Start of Block

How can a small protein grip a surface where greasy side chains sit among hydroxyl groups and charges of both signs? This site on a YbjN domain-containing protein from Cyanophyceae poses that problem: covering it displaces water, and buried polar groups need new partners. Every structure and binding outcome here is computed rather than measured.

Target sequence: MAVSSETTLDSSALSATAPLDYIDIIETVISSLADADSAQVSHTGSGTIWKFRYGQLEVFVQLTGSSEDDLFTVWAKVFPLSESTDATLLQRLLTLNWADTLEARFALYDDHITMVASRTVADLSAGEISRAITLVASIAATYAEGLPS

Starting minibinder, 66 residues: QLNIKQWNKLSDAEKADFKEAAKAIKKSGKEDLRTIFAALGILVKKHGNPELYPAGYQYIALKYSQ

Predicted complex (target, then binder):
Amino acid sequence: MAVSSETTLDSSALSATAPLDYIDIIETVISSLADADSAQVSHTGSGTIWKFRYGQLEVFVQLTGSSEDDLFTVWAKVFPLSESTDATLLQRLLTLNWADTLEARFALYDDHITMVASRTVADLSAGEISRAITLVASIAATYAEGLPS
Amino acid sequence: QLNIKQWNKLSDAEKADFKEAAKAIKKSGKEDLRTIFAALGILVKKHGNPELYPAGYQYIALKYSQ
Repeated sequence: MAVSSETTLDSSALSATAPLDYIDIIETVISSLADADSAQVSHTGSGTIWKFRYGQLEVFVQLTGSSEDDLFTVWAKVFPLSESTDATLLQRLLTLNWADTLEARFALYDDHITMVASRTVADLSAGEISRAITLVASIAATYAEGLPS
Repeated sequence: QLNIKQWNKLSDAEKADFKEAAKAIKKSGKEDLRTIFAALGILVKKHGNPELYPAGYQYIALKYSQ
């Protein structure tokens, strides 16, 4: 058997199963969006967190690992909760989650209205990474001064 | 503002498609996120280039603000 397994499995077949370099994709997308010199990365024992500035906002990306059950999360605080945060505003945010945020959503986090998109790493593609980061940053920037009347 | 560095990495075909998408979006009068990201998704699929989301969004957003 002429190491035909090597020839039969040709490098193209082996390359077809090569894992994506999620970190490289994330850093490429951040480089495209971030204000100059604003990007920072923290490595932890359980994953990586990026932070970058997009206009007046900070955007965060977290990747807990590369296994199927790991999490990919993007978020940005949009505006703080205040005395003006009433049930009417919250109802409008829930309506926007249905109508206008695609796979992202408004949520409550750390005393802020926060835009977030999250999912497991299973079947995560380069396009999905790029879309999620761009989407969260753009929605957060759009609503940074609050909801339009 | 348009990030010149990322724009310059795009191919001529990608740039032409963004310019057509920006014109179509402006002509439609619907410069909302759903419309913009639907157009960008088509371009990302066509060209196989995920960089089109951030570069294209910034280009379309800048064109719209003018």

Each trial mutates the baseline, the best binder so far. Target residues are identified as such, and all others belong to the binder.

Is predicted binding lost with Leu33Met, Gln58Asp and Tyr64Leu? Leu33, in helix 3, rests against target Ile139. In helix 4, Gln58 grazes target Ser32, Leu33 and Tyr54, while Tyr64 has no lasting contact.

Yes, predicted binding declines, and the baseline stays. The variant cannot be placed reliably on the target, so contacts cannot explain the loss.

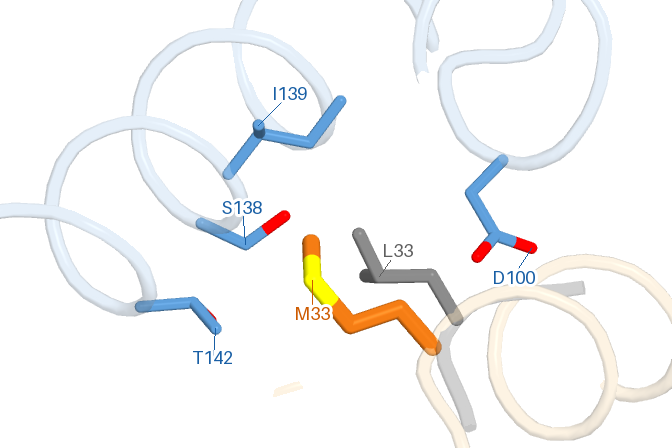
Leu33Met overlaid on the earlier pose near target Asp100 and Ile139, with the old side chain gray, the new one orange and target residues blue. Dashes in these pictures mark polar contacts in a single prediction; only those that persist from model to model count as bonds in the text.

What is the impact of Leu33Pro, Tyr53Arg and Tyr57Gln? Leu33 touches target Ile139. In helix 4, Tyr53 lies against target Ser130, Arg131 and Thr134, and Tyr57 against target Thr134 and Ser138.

End of Block
Start of Block

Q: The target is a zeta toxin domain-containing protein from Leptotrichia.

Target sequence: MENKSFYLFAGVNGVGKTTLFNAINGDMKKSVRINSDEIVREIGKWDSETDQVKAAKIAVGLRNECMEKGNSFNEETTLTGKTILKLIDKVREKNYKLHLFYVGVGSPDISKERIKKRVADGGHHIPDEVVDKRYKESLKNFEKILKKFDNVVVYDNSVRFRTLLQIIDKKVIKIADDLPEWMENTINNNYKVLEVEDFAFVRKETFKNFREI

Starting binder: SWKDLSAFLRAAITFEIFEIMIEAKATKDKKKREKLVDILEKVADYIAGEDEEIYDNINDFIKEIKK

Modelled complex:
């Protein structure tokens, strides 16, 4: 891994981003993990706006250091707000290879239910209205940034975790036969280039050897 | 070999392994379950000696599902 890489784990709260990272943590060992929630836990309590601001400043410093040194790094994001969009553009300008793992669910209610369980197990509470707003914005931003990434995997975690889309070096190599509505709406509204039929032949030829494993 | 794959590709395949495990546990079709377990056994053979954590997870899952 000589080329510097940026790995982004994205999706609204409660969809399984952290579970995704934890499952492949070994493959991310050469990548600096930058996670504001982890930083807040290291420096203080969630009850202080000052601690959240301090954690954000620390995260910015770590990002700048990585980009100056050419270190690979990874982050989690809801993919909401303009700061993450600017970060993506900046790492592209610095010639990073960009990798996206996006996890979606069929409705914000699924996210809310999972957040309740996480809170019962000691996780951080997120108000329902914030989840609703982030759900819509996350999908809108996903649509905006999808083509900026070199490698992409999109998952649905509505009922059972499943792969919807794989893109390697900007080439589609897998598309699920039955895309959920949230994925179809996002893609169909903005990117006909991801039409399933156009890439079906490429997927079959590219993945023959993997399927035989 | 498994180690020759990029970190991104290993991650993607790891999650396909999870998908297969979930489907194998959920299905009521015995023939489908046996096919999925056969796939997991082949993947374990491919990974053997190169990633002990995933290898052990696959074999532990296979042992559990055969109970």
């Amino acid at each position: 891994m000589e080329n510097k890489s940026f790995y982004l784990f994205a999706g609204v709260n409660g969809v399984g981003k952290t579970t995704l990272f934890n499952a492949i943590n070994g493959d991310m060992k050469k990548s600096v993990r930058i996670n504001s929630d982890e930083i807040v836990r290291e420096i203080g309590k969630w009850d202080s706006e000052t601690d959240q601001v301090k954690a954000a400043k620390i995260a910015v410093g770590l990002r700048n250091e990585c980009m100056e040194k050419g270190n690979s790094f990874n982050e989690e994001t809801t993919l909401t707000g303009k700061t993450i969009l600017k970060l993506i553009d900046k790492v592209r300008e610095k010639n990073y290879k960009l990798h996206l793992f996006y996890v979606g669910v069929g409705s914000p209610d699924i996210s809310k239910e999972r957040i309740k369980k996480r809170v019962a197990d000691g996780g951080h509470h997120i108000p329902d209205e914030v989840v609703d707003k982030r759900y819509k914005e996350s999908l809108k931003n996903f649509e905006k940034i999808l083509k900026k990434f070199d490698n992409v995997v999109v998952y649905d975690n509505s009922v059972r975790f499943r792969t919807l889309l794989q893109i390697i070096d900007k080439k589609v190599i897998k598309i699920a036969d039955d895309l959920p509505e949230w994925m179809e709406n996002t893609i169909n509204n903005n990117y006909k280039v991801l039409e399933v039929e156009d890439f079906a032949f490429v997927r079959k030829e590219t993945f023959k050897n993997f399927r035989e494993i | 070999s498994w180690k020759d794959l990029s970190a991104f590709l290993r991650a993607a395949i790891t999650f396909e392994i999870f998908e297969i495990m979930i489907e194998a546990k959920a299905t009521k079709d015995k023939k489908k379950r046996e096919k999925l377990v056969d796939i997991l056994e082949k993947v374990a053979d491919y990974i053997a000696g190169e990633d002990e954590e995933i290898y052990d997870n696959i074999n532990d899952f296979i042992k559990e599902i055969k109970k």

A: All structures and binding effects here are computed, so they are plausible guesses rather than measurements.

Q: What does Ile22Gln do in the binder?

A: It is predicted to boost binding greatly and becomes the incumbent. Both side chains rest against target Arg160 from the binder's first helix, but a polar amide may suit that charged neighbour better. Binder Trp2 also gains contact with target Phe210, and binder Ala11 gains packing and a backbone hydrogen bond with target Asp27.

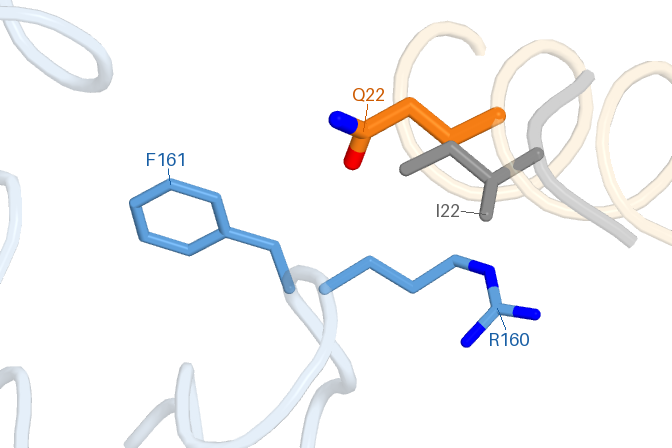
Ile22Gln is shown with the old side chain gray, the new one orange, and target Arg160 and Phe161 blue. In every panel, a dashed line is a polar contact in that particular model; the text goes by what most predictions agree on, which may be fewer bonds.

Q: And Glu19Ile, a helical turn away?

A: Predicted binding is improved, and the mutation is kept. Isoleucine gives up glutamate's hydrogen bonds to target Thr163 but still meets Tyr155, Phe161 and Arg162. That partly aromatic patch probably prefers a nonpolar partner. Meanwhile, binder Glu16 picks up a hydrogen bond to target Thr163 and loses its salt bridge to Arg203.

End of Block

WORK REQUEST
The response should hold exactly the lines starting at the line with "Q: What does Ile22Gln do in the binder?" and ending at the line with "A: It is predicted", and no other line of the material above.

ANSWER TO THE EXERCISE
Q: What does Ile22Gln do in the binder?

A: It is predicted to boost binding greatly and becomes the incumbent. Both side chains rest against target Arg160 from the binder's first helix, but a polar amide may suit that charged neighbour better. Binder Trp2 also gains contact with target Phe210, and binder Ala11 gains packing and a backbone hydrogen bond with target Asp27.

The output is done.